→ What to produce: Scan the lines below for "reliably" and copy the matches.

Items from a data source
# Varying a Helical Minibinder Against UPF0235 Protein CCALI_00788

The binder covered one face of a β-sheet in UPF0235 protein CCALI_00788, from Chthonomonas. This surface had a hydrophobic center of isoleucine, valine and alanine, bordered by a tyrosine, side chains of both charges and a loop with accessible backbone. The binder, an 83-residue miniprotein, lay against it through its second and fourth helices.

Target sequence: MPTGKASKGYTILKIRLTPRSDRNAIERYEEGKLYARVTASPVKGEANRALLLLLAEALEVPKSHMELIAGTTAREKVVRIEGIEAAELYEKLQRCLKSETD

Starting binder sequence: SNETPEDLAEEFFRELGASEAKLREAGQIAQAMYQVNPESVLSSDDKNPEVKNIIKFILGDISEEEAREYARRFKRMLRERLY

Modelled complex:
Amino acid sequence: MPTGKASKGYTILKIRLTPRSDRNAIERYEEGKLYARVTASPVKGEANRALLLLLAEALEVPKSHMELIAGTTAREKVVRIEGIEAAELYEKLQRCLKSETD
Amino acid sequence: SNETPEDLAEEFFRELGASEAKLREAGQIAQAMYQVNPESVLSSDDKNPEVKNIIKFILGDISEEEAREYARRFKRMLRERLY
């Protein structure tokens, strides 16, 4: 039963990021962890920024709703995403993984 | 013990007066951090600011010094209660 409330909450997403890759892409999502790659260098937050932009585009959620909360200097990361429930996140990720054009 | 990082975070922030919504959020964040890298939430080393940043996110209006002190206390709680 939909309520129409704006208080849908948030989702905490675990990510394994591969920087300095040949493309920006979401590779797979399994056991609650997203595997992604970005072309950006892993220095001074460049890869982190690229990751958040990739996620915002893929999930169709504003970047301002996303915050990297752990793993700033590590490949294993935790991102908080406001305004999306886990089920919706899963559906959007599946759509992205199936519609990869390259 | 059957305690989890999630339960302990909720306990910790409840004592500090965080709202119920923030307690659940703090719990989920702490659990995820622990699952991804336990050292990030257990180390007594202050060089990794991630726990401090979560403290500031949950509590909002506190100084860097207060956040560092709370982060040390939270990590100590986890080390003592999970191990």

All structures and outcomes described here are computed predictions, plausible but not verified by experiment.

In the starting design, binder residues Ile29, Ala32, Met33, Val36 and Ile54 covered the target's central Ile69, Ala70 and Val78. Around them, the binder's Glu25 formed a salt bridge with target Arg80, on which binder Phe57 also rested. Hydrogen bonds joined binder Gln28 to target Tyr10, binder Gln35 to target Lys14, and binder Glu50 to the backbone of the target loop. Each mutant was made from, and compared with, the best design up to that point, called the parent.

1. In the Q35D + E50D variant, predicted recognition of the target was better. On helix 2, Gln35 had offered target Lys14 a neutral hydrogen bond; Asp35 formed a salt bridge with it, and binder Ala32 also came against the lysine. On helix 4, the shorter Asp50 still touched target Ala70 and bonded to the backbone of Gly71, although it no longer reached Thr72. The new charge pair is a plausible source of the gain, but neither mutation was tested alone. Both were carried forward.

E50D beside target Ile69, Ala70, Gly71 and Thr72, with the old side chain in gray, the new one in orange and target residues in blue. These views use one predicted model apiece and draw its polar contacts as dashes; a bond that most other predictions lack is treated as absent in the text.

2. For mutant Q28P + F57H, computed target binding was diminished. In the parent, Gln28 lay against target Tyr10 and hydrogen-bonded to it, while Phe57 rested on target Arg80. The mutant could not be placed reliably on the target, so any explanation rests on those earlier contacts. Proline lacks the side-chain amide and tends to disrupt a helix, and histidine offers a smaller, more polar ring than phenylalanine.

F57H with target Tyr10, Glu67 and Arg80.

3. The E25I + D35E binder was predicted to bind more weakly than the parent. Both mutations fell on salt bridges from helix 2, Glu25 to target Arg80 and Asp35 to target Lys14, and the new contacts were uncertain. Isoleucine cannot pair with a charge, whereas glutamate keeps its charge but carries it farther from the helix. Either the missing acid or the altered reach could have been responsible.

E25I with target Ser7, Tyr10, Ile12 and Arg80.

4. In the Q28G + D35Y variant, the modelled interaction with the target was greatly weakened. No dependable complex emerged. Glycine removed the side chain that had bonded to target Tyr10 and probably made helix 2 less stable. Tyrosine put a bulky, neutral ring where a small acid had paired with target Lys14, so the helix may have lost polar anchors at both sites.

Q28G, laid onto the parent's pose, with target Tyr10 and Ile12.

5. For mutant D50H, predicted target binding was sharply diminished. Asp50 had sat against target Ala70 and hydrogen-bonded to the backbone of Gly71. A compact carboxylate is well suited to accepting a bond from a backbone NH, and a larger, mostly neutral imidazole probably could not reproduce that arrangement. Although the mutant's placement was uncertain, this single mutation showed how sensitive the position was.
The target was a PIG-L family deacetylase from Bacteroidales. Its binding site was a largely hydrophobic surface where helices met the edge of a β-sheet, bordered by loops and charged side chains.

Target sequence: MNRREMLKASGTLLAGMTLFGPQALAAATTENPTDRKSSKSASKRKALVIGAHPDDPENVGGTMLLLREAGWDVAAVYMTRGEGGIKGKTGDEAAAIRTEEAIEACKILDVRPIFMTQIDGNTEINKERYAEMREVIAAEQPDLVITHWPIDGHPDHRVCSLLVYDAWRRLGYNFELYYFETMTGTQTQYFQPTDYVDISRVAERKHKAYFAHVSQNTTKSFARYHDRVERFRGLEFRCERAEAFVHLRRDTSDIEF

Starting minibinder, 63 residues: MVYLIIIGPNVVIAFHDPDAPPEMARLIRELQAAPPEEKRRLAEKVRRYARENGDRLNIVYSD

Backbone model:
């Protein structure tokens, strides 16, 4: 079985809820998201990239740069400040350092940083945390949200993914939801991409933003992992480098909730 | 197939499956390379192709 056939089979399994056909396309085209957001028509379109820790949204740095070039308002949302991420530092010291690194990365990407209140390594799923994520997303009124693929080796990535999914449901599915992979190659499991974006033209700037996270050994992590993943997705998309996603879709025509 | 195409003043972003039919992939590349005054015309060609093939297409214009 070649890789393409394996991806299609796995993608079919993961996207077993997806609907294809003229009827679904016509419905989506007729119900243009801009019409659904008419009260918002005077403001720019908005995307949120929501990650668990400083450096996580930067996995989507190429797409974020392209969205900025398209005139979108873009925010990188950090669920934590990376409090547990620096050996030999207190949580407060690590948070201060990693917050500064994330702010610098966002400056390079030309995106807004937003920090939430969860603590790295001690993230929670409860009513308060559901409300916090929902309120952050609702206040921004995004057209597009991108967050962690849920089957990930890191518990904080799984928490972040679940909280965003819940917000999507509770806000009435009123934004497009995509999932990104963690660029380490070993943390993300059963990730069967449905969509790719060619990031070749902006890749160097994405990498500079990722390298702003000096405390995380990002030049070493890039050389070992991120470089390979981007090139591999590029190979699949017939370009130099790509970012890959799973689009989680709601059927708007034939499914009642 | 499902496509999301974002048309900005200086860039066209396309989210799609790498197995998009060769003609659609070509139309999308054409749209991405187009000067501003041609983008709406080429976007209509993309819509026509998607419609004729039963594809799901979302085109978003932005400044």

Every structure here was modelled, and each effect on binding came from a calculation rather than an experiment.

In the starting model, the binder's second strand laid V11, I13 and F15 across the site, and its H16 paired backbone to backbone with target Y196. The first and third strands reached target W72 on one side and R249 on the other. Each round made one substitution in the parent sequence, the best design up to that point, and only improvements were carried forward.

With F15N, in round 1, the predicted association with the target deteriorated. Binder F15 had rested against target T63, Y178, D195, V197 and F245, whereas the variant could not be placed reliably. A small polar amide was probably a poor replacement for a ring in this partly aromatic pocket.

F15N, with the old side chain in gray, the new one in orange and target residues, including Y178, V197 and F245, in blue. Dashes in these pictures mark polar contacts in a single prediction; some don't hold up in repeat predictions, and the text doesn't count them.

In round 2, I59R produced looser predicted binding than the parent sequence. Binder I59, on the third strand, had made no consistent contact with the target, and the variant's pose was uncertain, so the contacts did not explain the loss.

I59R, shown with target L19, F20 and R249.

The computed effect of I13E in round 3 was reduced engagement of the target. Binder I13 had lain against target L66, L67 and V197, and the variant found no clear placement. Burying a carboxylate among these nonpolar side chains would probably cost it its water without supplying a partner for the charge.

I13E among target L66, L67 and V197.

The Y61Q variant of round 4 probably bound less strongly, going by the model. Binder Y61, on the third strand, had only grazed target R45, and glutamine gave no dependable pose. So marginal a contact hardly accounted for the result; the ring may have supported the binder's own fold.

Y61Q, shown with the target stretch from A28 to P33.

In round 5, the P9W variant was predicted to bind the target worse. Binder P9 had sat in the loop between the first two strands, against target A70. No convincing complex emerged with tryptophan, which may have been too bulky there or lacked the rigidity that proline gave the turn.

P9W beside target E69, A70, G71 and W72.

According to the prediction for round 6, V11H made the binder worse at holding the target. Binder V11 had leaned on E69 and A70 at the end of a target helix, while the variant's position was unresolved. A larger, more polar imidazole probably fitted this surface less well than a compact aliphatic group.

→ Solution to this task:
2. For mutant Q28P + F57H, computed target binding was diminished. In the parent, Gln28 lay against target Tyr10 and hydrogen-bonded to it, while Phe57 rested on target Arg80. The mutant could not be placed reliably on the target, so any explanation rests on those earlier contacts. Proline lacks the side-chain amide and tends to disrupt a helix, and histidine offers a smaller, more polar ring than phenylalanine.
With F15N, in round 1, the predicted association with the target deteriorated. Binder F15 had rested against target T63, Y178, D195, V197 and F245, whereas the variant could not be placed reliably. A small polar amide was probably a poor replacement for a ring in this partly aromatic pocket.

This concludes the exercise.